Oil & Vinegar

Olive oil: quality is the future

New challenges and perspectives for Italian companies in an evolving sector

The Italian olive oil sector has stalled for years, unlike other countries that have invested in new plants and increased production. Self-sufficiency is not yet in sight; we have not managed to produce half of the national demand three times in the last four years. Italy’s mission is clear: to focus on indigenous cultivar that has always characterised our country, and to enhance its biodiversity that – along with quality – represents the future of Italian oil. To be successful, the keyword is distinctiveness, and that’s why we need a tracking system, where Unaprol (the largest Italian olive consortium) is invested, with a three-year program, the largest at the European level.
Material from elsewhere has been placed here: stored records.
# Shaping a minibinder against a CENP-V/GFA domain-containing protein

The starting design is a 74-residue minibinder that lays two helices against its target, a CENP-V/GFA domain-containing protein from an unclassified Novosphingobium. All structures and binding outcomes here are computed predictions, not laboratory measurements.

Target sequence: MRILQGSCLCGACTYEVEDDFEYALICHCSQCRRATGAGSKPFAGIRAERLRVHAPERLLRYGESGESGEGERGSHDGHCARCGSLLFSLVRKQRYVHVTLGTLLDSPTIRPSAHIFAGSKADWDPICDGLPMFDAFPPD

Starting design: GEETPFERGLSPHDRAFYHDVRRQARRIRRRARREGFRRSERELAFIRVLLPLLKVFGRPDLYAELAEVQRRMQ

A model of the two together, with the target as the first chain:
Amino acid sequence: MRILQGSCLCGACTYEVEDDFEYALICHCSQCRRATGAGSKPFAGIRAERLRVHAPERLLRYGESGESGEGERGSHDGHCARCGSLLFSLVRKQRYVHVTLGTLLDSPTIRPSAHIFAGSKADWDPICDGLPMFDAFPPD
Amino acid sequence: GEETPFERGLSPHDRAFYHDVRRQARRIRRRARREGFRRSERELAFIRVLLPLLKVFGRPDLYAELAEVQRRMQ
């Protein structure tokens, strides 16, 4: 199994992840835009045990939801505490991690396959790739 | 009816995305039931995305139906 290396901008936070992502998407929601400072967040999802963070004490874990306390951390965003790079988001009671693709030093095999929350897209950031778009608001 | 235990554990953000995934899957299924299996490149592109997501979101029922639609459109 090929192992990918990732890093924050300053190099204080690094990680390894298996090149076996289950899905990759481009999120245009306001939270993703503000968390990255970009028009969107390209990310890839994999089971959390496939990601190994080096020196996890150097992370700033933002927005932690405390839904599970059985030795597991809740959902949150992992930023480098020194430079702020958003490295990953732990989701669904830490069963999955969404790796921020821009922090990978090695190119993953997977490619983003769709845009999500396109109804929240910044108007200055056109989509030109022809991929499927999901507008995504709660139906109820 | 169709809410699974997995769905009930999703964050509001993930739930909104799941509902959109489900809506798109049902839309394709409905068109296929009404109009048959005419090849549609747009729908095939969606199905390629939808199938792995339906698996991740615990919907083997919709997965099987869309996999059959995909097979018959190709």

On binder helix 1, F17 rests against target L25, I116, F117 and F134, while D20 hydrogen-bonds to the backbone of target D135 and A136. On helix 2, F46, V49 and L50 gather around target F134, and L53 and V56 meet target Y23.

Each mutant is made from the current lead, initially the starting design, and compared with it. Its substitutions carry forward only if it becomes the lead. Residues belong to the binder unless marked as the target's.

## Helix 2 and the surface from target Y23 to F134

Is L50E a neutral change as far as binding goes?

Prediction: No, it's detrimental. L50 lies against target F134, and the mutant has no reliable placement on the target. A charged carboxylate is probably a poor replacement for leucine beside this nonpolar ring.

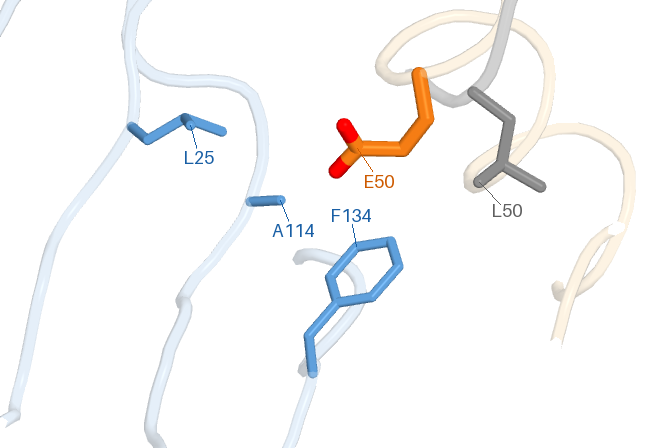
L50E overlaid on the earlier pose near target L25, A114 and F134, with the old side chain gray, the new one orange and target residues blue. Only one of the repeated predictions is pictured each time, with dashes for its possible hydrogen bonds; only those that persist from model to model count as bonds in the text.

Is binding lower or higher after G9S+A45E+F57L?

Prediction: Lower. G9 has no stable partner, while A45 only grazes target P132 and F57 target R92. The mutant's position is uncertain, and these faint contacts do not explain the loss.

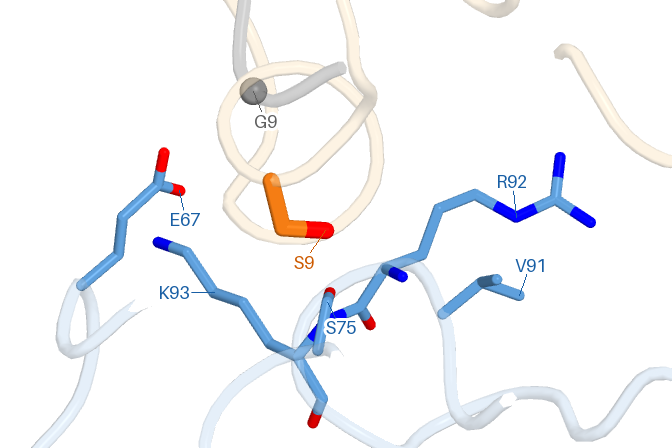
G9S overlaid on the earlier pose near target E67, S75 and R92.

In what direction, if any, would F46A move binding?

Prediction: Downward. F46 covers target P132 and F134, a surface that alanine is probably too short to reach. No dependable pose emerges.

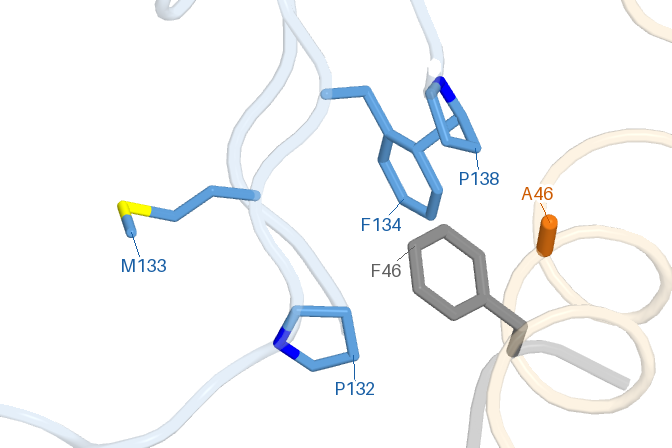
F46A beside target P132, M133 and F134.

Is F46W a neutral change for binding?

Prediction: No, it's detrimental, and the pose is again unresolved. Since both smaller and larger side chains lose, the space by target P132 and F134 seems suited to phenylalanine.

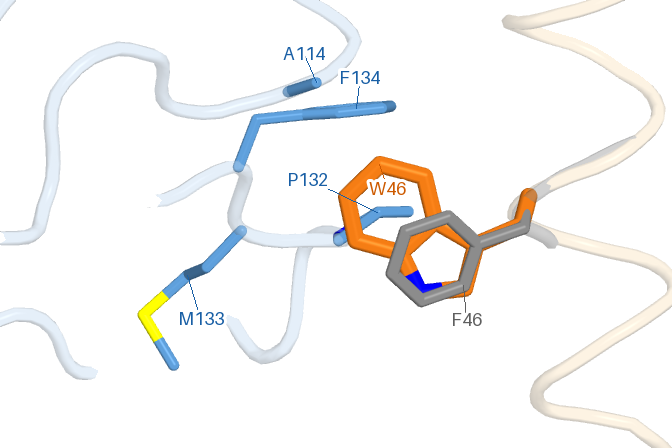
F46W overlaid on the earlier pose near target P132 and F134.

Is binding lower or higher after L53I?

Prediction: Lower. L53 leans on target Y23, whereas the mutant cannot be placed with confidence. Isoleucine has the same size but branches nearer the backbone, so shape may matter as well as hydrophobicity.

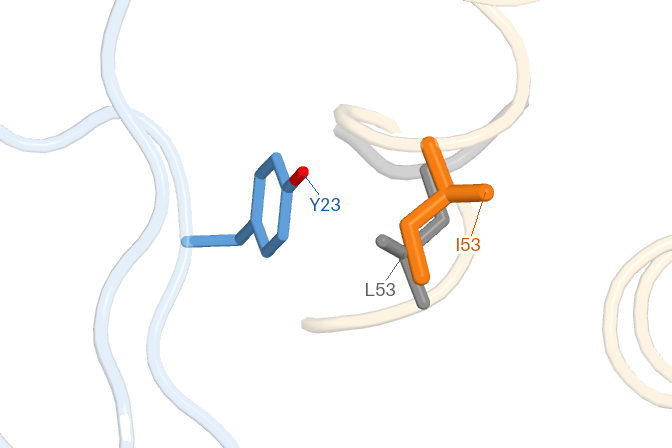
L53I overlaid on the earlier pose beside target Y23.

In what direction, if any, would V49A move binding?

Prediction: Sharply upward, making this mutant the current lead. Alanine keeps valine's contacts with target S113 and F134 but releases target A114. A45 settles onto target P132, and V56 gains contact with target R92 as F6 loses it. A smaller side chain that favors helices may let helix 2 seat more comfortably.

It’s a crucial project to differentiate extra virgin olive oil and to guarantee safety and transparency to consumers on the origin of the product, following the regulations. It’s a strategic tool for companies in the olive business to be competitive in international markets, explains Pietro Sandali, Director of Unaprol. The 17% decline in export in the first nine months of 2017 should not be ignored. New paths, new challenges, new methods are affecting an evolving sector, and failing to seize such a moment would mean being cut off from the business altogether.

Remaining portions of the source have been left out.